Despite the Declaration of Independence stating that elections were to be held by October 1948, five months after Independence Day, the vote was delayed until January 1949 as the war drew to a close. With no Knesset in place before then, or indeed any Israeli legislation, the process of delaying the election was relatively easy and required only a vote in the provisional government.
By 1973, when the Yom Kippur War broke out just 24 days before the scheduled election of that year, the process had become significantly more difficult. According to the Basic Law: The Knesset, passed in 1958, the government’s term in office could not be extended beyond the four years that had passed since the previous election.
But with the joint attack by Egyptian and Syrian forces taking Israel by surprise on October 6 and unprecedented early losses hitting the IDF forces in the first days of the war, Knesset members passed a “special law” to postpone the vote three months, from October 30 to December 31. The legislation was criticized by some as a harsh blow to Israel’s democratic process; in any case it specifically related to the 1973 election and did not provide provision for future postponements during war or military operations.

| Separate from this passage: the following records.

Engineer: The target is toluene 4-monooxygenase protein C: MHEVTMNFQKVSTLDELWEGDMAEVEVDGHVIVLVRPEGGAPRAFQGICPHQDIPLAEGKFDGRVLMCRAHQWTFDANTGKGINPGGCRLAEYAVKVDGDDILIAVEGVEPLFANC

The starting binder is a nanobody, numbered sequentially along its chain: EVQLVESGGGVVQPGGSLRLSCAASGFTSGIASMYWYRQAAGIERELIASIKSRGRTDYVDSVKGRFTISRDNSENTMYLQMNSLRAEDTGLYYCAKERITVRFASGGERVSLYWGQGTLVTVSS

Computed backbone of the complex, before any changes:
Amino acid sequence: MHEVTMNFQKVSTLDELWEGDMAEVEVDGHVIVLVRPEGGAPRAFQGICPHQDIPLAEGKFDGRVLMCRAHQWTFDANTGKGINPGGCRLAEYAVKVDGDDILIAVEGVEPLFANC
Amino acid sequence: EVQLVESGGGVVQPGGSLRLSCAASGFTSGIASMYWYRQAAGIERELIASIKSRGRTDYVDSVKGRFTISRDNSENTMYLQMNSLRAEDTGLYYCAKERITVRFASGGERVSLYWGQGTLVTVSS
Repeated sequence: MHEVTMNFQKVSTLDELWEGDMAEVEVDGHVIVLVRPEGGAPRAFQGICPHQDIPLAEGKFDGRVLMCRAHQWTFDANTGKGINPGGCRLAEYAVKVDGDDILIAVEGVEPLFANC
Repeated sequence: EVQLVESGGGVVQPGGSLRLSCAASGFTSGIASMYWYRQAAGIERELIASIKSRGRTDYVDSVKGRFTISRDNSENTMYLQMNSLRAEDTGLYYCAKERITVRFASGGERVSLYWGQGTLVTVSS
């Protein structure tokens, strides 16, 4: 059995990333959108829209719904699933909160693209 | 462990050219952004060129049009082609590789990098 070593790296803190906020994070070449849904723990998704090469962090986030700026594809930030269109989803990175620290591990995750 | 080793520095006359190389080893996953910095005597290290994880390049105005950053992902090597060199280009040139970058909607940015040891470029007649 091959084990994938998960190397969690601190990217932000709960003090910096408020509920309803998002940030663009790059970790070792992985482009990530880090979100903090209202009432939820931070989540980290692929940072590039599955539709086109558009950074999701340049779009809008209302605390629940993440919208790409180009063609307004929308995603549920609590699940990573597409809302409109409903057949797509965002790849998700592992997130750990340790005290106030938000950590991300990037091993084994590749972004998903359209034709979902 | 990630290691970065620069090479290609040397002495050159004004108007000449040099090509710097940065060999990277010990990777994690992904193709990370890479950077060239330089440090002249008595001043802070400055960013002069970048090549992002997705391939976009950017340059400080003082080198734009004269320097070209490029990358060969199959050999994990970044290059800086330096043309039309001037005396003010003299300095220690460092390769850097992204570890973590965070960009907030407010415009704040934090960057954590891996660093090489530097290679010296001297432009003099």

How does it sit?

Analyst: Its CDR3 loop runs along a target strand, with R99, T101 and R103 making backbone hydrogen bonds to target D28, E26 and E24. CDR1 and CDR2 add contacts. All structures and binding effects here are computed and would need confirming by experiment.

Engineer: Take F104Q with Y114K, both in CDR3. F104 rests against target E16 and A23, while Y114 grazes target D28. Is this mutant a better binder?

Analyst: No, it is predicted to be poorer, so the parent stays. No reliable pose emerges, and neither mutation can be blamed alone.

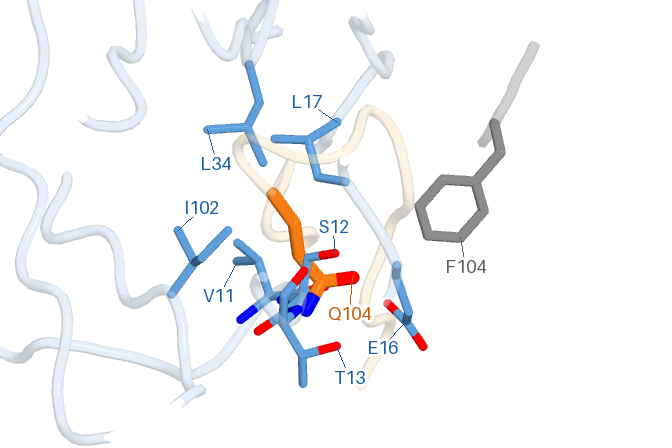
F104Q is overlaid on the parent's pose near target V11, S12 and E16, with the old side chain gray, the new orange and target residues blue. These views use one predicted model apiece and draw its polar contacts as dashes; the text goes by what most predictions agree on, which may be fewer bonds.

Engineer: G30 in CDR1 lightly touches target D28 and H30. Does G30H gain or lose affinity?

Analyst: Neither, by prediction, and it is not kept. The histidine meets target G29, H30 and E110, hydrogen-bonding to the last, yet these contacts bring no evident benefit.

It wasn’t until nearly twenty years later in 1992 when an amendment to the Basic Law: The Knesset set the first clear parameters for extending a government’s term in the case of “special circumstances.” According to the legislation, postponing an election beyond the final possible date (which could be up to five years after the previous vote in some cases) now requires a super-majority of at least 80 Knesset members out of 120.
Asked in both 2009 and in 2013 about the possibility of postponing the elections due to the military operations in Gaza, the Knesset legal adviser Eyal Yinon ruled that even in a case where the election had originally been brought forward by a Knesset vote, such as is the case this year, 80 MKs would still be needed to push it off.

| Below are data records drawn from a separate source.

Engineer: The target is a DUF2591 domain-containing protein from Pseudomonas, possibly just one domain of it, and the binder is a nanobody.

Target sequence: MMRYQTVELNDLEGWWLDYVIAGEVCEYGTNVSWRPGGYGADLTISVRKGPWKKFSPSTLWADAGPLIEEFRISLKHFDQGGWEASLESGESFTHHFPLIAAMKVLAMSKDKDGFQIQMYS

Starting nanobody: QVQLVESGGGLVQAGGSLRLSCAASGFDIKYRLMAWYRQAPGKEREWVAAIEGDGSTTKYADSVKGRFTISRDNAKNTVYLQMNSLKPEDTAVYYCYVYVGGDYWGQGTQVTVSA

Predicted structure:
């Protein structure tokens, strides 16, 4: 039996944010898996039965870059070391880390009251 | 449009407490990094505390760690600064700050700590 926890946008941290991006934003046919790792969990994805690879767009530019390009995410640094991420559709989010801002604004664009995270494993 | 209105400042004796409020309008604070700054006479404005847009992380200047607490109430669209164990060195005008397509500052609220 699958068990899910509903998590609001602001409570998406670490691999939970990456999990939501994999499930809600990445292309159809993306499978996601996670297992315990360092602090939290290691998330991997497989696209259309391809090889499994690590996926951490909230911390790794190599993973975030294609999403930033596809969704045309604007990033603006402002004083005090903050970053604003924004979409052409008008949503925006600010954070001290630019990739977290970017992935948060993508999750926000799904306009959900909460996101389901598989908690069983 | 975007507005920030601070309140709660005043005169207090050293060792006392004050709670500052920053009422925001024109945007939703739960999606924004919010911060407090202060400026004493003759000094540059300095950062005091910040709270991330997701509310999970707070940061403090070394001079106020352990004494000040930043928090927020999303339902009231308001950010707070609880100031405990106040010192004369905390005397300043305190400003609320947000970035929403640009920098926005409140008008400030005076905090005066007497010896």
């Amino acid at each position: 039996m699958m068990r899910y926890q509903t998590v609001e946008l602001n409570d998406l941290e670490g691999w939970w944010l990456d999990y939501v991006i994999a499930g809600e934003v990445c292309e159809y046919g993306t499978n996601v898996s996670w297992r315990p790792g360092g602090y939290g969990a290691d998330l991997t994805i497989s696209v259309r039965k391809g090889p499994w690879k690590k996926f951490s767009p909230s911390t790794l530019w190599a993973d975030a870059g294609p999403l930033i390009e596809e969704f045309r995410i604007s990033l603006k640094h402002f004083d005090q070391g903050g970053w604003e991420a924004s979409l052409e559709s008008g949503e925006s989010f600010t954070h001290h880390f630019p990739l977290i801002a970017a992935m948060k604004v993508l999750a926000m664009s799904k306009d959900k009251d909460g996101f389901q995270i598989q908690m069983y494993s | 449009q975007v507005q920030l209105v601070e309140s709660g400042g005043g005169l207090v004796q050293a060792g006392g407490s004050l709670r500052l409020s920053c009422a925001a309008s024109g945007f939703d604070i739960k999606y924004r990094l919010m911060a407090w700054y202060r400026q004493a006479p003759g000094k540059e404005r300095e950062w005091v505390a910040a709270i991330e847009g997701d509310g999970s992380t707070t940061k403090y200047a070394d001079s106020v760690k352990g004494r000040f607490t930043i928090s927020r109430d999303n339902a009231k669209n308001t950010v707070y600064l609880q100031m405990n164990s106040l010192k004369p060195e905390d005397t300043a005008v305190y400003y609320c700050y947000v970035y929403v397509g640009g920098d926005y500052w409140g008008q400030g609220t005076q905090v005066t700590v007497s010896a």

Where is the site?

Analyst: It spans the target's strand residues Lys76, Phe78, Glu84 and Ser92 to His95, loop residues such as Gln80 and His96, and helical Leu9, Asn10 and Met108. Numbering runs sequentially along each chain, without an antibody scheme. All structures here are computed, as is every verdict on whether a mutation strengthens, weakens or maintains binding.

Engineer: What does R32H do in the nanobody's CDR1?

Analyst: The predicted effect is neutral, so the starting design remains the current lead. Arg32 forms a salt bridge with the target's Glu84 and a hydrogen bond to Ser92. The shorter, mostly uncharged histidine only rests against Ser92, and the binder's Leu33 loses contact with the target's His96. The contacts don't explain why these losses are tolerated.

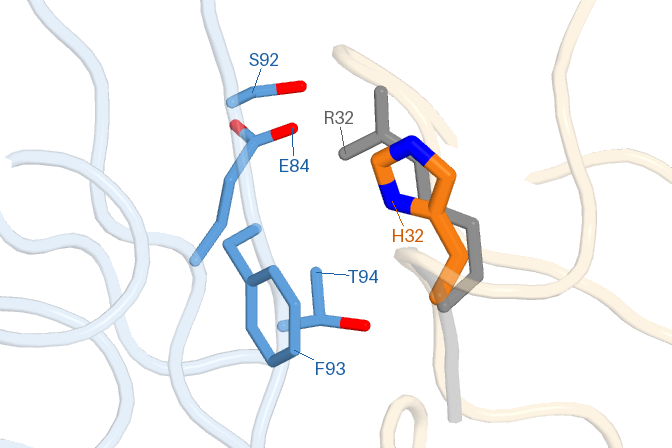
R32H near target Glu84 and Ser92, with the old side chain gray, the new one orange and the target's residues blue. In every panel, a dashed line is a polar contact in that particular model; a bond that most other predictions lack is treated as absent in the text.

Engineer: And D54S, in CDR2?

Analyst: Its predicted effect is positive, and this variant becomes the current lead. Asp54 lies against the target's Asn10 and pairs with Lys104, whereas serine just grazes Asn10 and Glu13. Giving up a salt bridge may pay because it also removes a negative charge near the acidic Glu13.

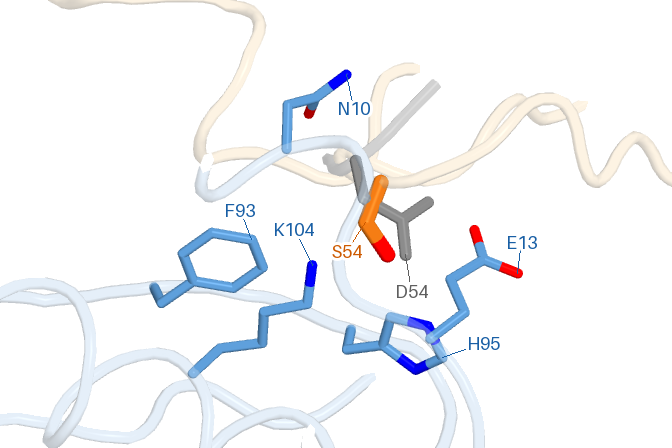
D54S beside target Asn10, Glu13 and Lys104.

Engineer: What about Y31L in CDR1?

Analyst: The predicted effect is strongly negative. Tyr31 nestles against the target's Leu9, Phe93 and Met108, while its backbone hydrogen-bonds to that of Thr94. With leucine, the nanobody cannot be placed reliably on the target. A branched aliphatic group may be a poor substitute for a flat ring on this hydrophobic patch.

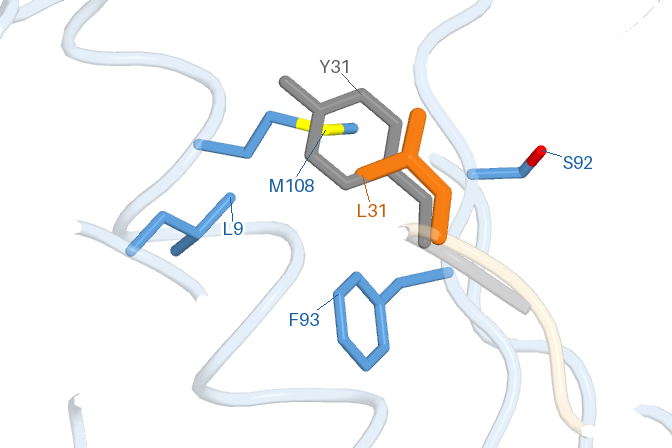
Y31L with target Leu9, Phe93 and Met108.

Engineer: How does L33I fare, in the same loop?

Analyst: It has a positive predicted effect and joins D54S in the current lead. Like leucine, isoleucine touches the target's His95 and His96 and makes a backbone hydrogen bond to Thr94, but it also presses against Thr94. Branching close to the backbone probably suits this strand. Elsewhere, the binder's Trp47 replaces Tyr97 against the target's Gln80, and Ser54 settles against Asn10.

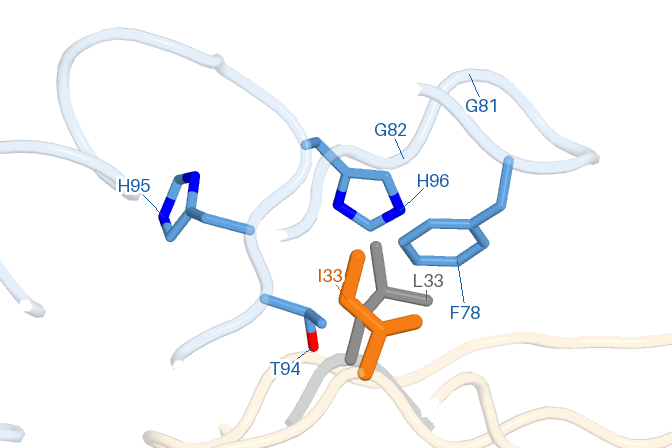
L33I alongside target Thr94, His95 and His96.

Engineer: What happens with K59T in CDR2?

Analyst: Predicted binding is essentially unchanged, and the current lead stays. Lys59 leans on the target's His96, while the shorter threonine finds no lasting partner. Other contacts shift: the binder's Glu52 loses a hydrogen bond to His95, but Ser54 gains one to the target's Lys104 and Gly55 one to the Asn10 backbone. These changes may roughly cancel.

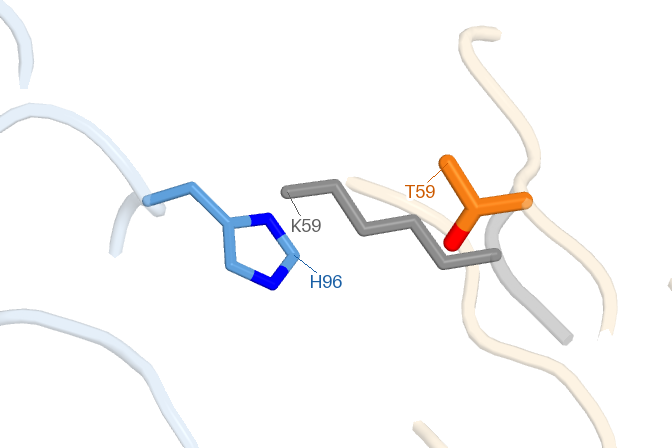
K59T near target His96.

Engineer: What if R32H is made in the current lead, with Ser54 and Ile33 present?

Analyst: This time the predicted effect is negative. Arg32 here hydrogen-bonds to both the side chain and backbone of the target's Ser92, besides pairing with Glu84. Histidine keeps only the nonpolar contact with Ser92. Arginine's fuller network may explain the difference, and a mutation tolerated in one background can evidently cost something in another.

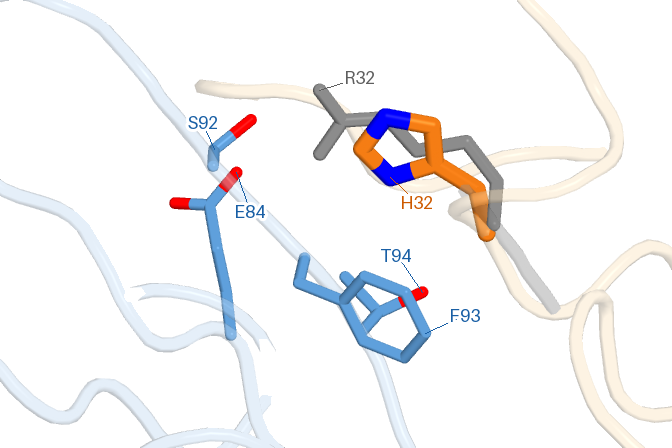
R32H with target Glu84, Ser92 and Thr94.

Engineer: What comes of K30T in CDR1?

Yinon’s ruling, which he said was necessary “to avoid compromising the democratic principle of holding general elections at predetermined regular intervals,” poses a significant challenge to those, like Dichter, who may want to push off the April 9 election date. The move would require not only an emergency recess session to be called, but the support of MKs well beyond the coalition’s paper-thin 61 seat majority — an unlikely prospect.
The Central Elections Committee spokesperson, Giroa Pordes, said Monday that based on the law, postponing the election would be almost impossible. “It could be done, but probably only in theory.” he said.
According to the Israel Democracy Institute’s Dr. Dana Blander at the time of 2012’s Pillar of Defense, such a decision could have deep and potentially devastating consequences for some of the various parties vying for the public’s support.
“The war may have far-reaching political consequences, as it may strengthen some candidates and weaken others, and could impact the choices of the voters. In addition, war results in a suspension of day-to-day politics and of the electoral campaigns of the parties. This limits the public and political discourse that usually takes place before the elections and may change the nature of the elections. Instead of focusing on domestic issues and on a social-economic agenda, public discourse is being overshadowed by the security issue,” Blander wrote in a 2012 article on the possibility of postponing the election a few months later.
“Thus,” she concluded, “even if the elections take place as scheduled, the very fact that they were held in the shadow of the military operation will have an impact on the issues that are highest on the public agenda and on the results of the elections.”